## ABOUT THIS TASK
Return the records, each one exactly as written.
BEGIN
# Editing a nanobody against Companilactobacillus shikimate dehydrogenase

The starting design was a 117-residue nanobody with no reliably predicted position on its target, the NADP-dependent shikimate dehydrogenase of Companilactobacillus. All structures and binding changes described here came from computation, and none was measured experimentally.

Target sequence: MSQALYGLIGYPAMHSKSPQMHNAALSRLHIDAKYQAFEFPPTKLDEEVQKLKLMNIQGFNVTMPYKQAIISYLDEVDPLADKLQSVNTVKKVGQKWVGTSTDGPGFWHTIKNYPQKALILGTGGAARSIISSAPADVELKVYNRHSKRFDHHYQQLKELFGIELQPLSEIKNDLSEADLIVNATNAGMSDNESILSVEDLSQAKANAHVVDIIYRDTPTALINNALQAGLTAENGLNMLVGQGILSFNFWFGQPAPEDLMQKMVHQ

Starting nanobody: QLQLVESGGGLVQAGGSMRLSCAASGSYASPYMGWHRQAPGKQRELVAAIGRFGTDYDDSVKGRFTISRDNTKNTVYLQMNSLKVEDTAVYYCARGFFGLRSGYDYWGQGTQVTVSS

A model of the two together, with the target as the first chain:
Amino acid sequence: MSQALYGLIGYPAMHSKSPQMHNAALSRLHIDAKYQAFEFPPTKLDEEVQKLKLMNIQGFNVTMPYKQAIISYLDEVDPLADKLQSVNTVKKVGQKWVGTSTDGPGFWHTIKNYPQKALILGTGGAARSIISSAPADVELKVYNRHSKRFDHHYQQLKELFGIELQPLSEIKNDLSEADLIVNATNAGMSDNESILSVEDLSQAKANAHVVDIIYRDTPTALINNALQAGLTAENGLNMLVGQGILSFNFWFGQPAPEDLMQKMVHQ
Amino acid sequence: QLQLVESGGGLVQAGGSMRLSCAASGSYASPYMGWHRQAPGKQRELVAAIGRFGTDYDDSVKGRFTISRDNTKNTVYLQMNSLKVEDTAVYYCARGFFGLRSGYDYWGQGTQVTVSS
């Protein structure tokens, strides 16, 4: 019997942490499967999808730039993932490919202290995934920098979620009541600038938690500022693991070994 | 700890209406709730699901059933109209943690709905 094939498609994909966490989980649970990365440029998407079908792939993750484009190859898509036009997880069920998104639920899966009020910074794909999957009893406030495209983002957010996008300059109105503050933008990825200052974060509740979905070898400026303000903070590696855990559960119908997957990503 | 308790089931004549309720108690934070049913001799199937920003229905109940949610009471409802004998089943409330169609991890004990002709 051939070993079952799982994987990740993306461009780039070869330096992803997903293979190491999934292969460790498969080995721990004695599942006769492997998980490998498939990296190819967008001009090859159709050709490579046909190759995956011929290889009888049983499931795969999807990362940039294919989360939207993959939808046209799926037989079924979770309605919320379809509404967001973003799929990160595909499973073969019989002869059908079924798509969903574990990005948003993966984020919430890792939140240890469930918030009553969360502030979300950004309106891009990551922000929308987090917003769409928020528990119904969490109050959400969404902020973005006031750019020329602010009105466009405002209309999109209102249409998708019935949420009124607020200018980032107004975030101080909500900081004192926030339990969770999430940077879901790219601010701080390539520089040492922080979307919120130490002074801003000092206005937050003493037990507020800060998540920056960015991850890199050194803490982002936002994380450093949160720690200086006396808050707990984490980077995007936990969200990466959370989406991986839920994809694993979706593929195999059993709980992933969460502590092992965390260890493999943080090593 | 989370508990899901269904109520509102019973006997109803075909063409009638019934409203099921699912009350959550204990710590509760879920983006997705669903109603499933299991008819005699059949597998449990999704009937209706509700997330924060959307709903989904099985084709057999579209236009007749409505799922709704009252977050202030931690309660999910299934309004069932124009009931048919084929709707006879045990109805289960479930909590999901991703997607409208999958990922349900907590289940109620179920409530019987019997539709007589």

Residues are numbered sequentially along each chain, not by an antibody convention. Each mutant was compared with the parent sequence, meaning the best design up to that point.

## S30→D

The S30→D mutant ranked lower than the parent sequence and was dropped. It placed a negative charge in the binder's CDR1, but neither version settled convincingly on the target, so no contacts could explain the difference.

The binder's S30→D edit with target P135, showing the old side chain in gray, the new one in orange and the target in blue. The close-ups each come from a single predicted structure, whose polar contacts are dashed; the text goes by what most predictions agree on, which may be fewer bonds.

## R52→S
END
## RESPONSE BOX
# Editing a nanobody against Companilactobacillus shikimate dehydrogenase

The starting design was a 117-residue nanobody with no reliably predicted position on its target, the NADP-dependent shikimate dehydrogenase of Companilactobacillus. All structures and binding changes described here came from computation, and none was measured experimentally.

Target sequence: MSQALYGLIGYPAMHSKSPQMHNAALSRLHIDAKYQAFEFPPTKLDEEVQKLKLMNIQGFNVTMPYKQAIISYLDEVDPLADKLQSVNTVKKVGQKWVGTSTDGPGFWHTIKNYPQKALILGTGGAARSIISSAPADVELKVYNRHSKRFDHHYQQLKELFGIELQPLSEIKNDLSEADLIVNATNAGMSDNESILSVEDLSQAKANAHVVDIIYRDTPTALINNALQAGLTAENGLNMLVGQGILSFNFWFGQPAPEDLMQKMVHQ

Starting nanobody: QLQLVESGGGLVQAGGSMRLSCAASGSYASPYMGWHRQAPGKQRELVAAIGRFGTDYDDSVKGRFTISRDNTKNTVYLQMNSLKVEDTAVYYCARGFFGLRSGYDYWGQGTQVTVSS

A model of the two together, with the target as the first chain:
Amino acid sequence: MSQALYGLIGYPAMHSKSPQMHNAALSRLHIDAKYQAFEFPPTKLDEEVQKLKLMNIQGFNVTMPYKQAIISYLDEVDPLADKLQSVNTVKKVGQKWVGTSTDGPGFWHTIKNYPQKALILGTGGAARSIISSAPADVELKVYNRHSKRFDHHYQQLKELFGIELQPLSEIKNDLSEADLIVNATNAGMSDNESILSVEDLSQAKANAHVVDIIYRDTPTALINNALQAGLTAENGLNMLVGQGILSFNFWFGQPAPEDLMQKMVHQ
Amino acid sequence: QLQLVESGGGLVQAGGSMRLSCAASGSYASPYMGWHRQAPGKQRELVAAIGRFGTDYDDSVKGRFTISRDNTKNTVYLQMNSLKVEDTAVYYCARGFFGLRSGYDYWGQGTQVTVSS
């Protein structure tokens, strides 16, 4: 019997942490499967999808730039993932490919202290995934920098979620009541600038938690500022693991070994 | 700890209406709730699901059933109209943690709905 094939498609994909966490989980649970990365440029998407079908792939993750484009190859898509036009997880069920998104639920899966009020910074794909999957009893406030495209983002957010996008300059109105503050933008990825200052974060509740979905070898400026303000903070590696855990559960119908997957990503 | 308790089931004549309720108690934070049913001799199937920003229905109940949610009471409802004998089943409330169609991890004990002709 051939070993079952799982994987990740993306461009780039070869330096992803997903293979190491999934292969460790498969080995721990004695599942006769492997998980490998498939990296190819967008001009090859159709050709490579046909190759995956011929290889009888049983499931795969999807990362940039294919989360939207993959939808046209799926037989079924979770309605919320379809509404967001973003799929990160595909499973073969019989002869059908079924798509969903574990990005948003993966984020919430890792939140240890469930918030009553969360502030979300950004309106891009990551922000929308987090917003769409928020528990119904969490109050959400969404902020973005006031750019020329602010009105466009405002209309999109209102249409998708019935949420009124607020200018980032107004975030101080909500900081004192926030339990969770999430940077879901790219601010701080390539520089040492922080979307919120130490002074801003000092206005937050003493037990507020800060998540920056960015991850890199050194803490982002936002994380450093949160720690200086006396808050707990984490980077995007936990969200990466959370989406991986839920994809694993979706593929195999059993709980992933969460502590092992965390260890493999943080090593 | 989370508990899901269904109520509102019973006997109803075909063409009638019934409203099921699912009350959550204990710590509760879920983006997705669903109603499933299991008819005699059949597998449990999704009937209706509700997330924060959307709903989904099985084709057999579209236009007749409505799922709704009252977050202030931690309660999910299934309004069932124009009931048919084929709707006879045990109805289960479930909590999901991703997607409208999958990922349900907590289940109620179920409530019987019997539709007589």

Residues are numbered sequentially along each chain, not by an antibody convention. Each mutant was compared with the parent sequence, meaning the best design up to that point.

## S30→D

The S30→D mutant ranked lower than the parent sequence and was dropped. It placed a negative charge in the binder's CDR1, but neither version settled convincingly on the target, so no contacts could explain the difference.

The binder's S30→D edit with target P135, showing the old side chain in gray, the new one in orange and the target in blue. The close-ups each come from a single predicted structure, whose polar contacts are dashed; the text goes by what most predictions agree on, which may be fewer bonds.

## R52→S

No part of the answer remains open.